Imagine a firm that sells mattresses in the U.S. – in fact, this firm is the largest U.S. mattress retailer with over 3,500 store locations. The firm has been expanding its store count at a breakneck pace, growing its number of locations at an average annual rate of over 35% since 2013, and doubling its store count over the last two years alone. This has been achieved through acquisitions, as well as store openings, with the company opening 310 stores in fiscal 2015.
This is an impressive rate of store growth for a firm in a mature industry, where mattress demand is driven by the replacement cycle. Curiously, there are an estimated 9,200 mattress stores in the U.S., compared to roughly 12,700 Starbucks locations across America. How can an industry where consumers purchase a mattress roughly every ten years have even a remotely similar number of store locations to Starbucks, where coffees are purchased every day?
The company is Mattress Firm Holding Corp. (Nasdaq: MFRM), and upon further analysis, MFRM had many characteristics of a good short. The business had accumulated a significant level of debt from its aggressive acquisition strategy, was facing greater competition from online retailers, and had acquired a number of substandard store locations that needed to be exited (one example was the five Mattress Firm and Mattress Firm-owned stores within one mile of one another in Indiana). Furthermore, to justify the current share price, MFRM would have had to have grown revenues at 8% for the rest of time, as well as achieved significant margin expansion. This appeared highly optimistic, given MFRM had already reached approximately 25% market share and was running out of large acquisitions to continue its inorganic growth strategy.
However, out of nowhere a little-known South African retailer called Steinhoff International announced a takeover offer for MFRM. A standard takeover premium – the amount by which the offer price surpasses the prevailing market price before the deal – usually ranges between 20% and 30%. Steinhoff offered an astronomical 115% deal premium!
Every short-seller dreads the moment when a company they have shorted announces that they are going to be acquired. As companies are typically acquired at a premium to the pre-announcement share price, the takeover target can rally hard on the day the deal is announced. This can be a frustrating short term hit to the performance of any fund that shorts stocks.
In a world of ultra-low interest rates, the availability of cheap money to finance deals has contributed to a flurry of deal-making activity. Alarmingly, 80% of developed market sovereign bonds are yielding less than 1%, and this environment of easy money has heightened the risk of a takeover for any short position. In other words, companies are able to dramatically lower their borrowing costs to make a deal stack up financially. More insidiously, some companies have succumbed to using acquisitions funded with cheap debt to engineer growth, and are willing to acquire companies at valuations that simply make no sense, all in order to continue the illusion of growth.
For the record, Montaka was not short MFRM. Even with the clarity of hindsight, we struggle to understand the rationale of the deal and the exorbitant deal premium offered. This begs the question: what can be done to protect investor capital on the short side, in light of this takeover risk?
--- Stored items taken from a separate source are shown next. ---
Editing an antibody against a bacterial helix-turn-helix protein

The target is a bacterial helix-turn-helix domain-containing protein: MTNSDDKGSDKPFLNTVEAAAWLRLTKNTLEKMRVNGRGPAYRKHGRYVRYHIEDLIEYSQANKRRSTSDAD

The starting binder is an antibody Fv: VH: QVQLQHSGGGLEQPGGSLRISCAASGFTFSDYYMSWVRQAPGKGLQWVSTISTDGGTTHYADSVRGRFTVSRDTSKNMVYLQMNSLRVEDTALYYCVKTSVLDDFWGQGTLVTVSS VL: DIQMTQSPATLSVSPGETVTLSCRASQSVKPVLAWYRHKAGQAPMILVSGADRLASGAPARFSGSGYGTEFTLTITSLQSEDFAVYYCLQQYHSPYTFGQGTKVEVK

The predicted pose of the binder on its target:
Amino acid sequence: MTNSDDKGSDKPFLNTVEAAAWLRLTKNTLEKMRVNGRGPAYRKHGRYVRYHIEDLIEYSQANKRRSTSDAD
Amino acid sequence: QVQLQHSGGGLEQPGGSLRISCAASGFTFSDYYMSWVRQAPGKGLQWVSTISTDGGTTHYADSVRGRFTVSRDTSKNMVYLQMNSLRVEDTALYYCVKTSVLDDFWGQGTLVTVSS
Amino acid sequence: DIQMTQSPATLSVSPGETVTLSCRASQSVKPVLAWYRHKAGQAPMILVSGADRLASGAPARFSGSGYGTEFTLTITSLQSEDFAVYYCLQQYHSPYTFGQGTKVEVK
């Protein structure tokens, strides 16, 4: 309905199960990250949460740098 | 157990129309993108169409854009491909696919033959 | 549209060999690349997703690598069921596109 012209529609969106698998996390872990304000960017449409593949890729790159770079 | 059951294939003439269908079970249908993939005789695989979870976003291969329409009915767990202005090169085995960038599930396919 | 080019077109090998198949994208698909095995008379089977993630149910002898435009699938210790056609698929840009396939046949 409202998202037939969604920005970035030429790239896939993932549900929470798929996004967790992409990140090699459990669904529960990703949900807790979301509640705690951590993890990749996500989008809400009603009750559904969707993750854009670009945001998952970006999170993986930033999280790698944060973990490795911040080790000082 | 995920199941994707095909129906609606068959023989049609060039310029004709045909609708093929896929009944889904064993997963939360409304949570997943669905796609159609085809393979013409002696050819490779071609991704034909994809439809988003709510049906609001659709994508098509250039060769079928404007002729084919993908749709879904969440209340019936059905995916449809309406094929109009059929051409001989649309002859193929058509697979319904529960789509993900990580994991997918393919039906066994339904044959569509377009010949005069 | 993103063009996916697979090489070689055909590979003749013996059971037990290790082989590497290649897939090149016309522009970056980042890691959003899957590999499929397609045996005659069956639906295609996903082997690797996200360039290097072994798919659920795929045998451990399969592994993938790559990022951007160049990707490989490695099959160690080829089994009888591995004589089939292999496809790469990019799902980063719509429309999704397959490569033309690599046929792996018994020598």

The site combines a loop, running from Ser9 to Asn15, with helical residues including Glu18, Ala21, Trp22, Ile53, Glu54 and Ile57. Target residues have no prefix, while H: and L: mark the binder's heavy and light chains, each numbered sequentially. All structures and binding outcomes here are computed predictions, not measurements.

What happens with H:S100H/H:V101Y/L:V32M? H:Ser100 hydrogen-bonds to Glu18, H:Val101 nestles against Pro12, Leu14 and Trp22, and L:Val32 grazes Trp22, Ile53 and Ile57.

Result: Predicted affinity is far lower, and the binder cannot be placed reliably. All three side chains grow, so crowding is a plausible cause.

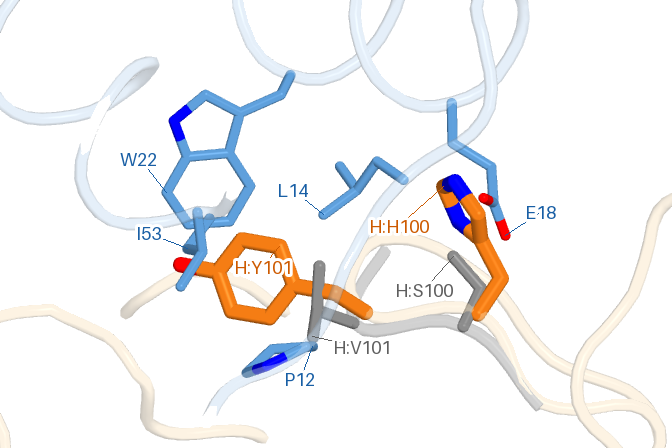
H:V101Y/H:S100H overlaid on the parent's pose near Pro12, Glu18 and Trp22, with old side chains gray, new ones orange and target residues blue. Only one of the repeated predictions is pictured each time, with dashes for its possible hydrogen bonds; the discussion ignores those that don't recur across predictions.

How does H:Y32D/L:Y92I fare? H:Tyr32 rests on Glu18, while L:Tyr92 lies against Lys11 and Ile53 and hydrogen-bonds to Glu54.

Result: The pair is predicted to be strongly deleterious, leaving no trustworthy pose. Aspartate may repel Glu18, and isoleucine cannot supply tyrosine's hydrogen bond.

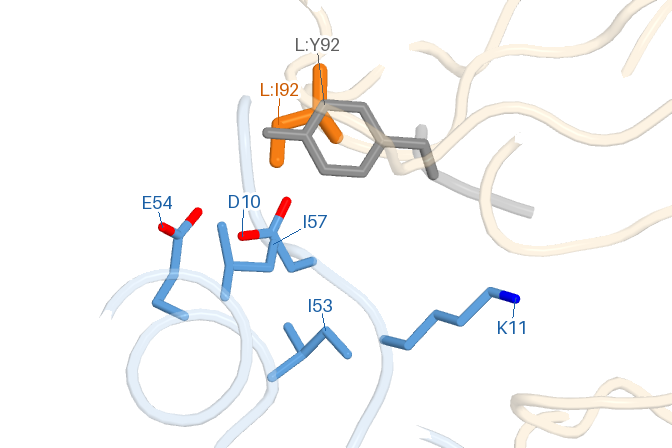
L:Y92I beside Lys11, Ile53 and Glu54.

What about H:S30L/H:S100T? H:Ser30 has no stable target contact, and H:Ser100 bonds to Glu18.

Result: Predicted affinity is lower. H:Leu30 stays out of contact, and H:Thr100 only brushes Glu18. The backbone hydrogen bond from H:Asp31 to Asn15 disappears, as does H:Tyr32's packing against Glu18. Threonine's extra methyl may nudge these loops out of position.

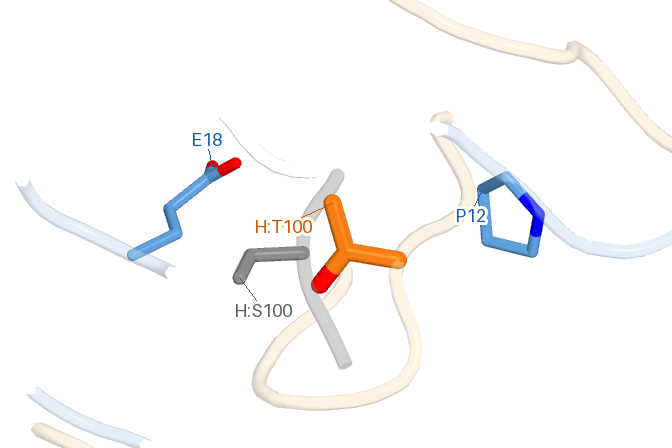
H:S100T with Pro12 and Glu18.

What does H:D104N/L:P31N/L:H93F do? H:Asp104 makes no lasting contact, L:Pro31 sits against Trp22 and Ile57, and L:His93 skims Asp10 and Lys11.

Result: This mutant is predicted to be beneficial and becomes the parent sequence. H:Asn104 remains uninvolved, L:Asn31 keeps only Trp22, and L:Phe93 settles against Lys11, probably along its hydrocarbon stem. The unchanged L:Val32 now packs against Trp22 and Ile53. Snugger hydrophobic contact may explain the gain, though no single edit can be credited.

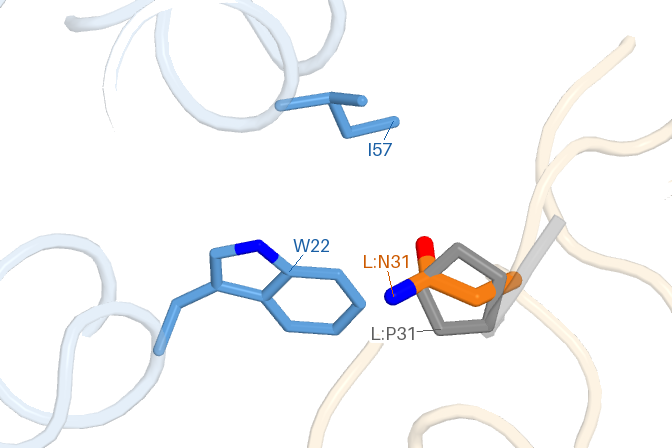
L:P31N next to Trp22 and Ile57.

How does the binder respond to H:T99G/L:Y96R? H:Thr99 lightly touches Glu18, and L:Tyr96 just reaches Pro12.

We acknowledge the risk that certain short positions in the Montaka portfolio could potentially be taken over, and limit the size of our short positions accordingly. At the end of the second quarter of 2015, the average short position size was just 1.3%, limiting the harm from any takeovers that could occur. Furthermore, the Montaka team pressure-tests every single short position in the portfolio for takeover risk, trying to find reasons why a short might be a likely takeover candidate. This might involve an assessment of the attractiveness of the company’s assets to various strategic buyers, the presence of a majority shareholder that could take the company private, as well as the degree to which an excessive valuation might make the stock less appealing to would-be acquirers.
A case in point for our analysis of takeover risk causing us to forgo a short opportunity is WhiteWave Foods (NYSE: WWAV). WWAV is a U.S. business that produces dairy and dairy alternatives, such as soy milk, flavored creamers, yogurt, and a range of other products. The firm had embarked on a debt-fueled roll-up of smaller food companies; its stretched balance sheet led us to believe that it had limited funding capacity for future large-scale acquisitions.
However, WWAV had demonstrated strong organic growth (8% organic constant currency revenue growth in 1Q16) and owned a range of dairy-alternative brands that would have been attractive to a larger food company looking to diversify away from traditional dairy categories. Although the valuation already baked in much of the future growth – revenues needed to grow at 10% forever and margins had to dramatically expand to justify the $45/sh valuation – we chose to shelve the WWAV short idea due to our assessment of an unpalatable level of takeover risk.
Just one day after we had ruled out WWAV as a short, Danone announced that it was acquiring WhiteWave for $56.25 per share in cash. Despite not knowing exactly who might have acquired WWAV or when a bid would have occurred, we gained comfort in knowing that our process had successfully protected the capital of our investors in this instance. As much as we seek to avoid shorting companies that have a material chance of being acquired, there are times when an unanticipated takeover offer will emerge. However, after having stress-tested the Montaka short portfolio, we remain of the view that any takeover risk for our shorts is mitigated by our sensible approach to position-sizing.